Satresnarkoba Polrestabes Medan membongkar praktik jual beli narkotika jenis sabu yang dilakukan di sebuah rumah kos di Jalan Flamboyan Raya, Gang Sejati, Kelurahan Tanjung Selamat, Kecamatan Medan Tuntungan. Dalam pengungkapan tersebut, polisi meringkus tiga pelaku, salah satunya seorang wanita muda yang diduga menjadi bandar narkoba.
Pengungkapan kasus ini berawal dari keresahan masyarakat terkait dugaan maraknya transaksi narkotika di kawasan tersebut. Informasi mengenai aktivitas jual beli sabu di sebuah rumah kos kemudian ditindaklanjuti Tim 8 Subnit IV Unit II Satresnarkoba Polrestabes Medan pada Kamis (23/7) sore.
Petugas melakukan penyelidikan hingga akhirnya meringkus seorang wanita penghuni kos berinisial TA (26).
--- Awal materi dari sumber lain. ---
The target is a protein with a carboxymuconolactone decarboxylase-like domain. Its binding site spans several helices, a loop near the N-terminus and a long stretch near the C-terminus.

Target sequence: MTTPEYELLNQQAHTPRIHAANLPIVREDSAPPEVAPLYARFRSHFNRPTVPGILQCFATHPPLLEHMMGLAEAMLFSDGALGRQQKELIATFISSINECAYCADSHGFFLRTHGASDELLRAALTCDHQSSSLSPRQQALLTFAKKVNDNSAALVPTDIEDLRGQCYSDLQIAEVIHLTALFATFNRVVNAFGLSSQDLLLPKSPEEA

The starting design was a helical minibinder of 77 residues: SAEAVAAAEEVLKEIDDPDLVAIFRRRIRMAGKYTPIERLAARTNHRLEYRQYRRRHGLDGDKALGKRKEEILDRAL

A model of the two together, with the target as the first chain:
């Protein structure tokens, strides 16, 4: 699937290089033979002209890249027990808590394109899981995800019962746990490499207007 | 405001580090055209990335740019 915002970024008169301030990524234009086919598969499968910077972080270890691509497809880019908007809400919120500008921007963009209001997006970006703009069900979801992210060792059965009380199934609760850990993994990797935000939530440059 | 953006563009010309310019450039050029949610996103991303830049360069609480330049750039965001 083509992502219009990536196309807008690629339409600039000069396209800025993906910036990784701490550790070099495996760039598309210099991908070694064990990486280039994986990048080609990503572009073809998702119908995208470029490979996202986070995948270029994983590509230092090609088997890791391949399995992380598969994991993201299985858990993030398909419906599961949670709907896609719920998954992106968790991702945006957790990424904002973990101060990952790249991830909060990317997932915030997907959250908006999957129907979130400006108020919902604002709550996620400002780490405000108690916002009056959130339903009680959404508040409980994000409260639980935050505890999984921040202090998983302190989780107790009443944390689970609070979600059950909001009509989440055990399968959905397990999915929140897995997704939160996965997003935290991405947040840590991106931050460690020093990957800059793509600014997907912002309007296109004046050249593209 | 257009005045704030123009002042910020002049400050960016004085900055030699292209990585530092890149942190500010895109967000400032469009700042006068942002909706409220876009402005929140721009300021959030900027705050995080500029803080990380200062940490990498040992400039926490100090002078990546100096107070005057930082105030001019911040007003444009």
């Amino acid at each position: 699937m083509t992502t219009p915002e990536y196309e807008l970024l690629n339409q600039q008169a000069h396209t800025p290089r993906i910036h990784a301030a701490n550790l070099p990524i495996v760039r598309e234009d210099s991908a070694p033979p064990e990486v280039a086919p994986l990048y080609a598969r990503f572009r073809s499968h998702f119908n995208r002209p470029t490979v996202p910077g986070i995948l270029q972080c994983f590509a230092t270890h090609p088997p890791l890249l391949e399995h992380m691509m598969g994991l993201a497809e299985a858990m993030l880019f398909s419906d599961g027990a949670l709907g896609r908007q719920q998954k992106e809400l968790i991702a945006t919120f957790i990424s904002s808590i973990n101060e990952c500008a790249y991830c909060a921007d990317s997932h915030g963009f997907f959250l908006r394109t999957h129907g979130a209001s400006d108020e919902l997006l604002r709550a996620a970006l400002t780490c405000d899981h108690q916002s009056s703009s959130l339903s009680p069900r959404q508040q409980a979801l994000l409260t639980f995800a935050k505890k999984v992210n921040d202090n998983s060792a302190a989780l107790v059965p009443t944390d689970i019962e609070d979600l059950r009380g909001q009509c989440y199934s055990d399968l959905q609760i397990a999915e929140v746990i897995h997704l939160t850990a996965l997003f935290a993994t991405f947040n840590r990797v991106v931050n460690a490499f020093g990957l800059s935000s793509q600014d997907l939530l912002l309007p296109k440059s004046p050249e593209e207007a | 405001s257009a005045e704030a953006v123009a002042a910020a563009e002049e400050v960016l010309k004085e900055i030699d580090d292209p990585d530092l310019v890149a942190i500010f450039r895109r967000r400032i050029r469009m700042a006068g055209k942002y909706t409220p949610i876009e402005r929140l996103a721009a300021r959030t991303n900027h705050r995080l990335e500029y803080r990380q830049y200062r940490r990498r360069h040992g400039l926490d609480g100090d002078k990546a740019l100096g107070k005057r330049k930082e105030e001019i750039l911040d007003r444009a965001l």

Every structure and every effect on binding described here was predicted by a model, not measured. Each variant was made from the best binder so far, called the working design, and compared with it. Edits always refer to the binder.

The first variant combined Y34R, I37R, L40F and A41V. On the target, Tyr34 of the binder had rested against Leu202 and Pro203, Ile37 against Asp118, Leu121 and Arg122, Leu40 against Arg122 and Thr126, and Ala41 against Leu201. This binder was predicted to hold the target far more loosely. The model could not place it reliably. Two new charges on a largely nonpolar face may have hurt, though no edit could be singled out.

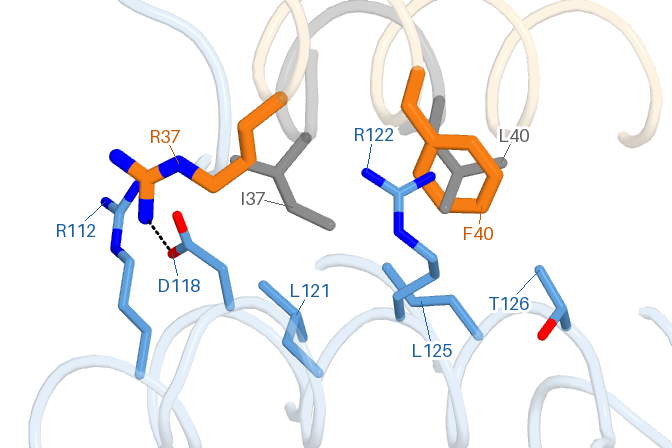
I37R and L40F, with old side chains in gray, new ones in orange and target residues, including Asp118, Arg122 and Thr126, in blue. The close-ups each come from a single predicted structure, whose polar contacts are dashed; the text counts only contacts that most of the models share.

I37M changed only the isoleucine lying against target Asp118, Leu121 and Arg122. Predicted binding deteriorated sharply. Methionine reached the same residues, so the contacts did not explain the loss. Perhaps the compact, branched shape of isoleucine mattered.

Dari hasil pemeriksaan, TA diketahui diduga berperan sebagai bandar narkoba.
“Ada beberapa paket sabu yang kami amankan dari pelaku, kami juga amankan sejumlah plastik klip, dan sejumlah uang yang diduga hasil penjualan narkoba,” ungkap Kasatresnarkoba Polrestabes Medan, AKBP Rafli Yusuf Nugraha, SH, SIK, MIP, Selasa (11/8) siang.
Rafli menjelaskan, penangkapan TA merupakan pengembangan dari penangkapan terhadap dua pria, JA (25) dan MA (28), yang lebih dahulu diamankan di Jalan Flamboyan, Medan. Dari keduanya, polisi menyita barang bukti berupa satu paket sabu.
Dalam pemeriksaan, JA dan MA mengaku mendapatkan narkoba tersebut dari TA. Keterangan tersebut kemudian menjadi petunjuk bagi petugas untuk melakukan pengembangan dan mengamankan TA.
“Jadi TA kami amankan setelah sebelumnya kami menangkap JA dan MA. TA ini berdasarkan hasil pemeriksaan, sudah beroperasi selama satu bulan terakhir dan selalu menjual narkoba ke penghuni kos lain, namun juga melayani pembeli dari luar lingkungan rumah kos,” tambah Rafli.
Dalam kasus tersebut, Satresnarkoba Polrestabes Medan masih terus melakukan pengembangan untuk mengungkap jaringan pemasok narkotika tersebut. Kepada petugas, TA mengaku mendapatkan narkoba dari seorang pria berinisial I, yang kini masih dalam pengejaran polisi.
“Kami tidak akan berhenti sampai di TA saja, pemasok narkoba kini sedang kami kejar. Kami pastikan tidak akan ada ruang sekecil apapun, bagi pelaku narkoba di wilayah hukum Polrestabes Medan,” pungkas Rafli.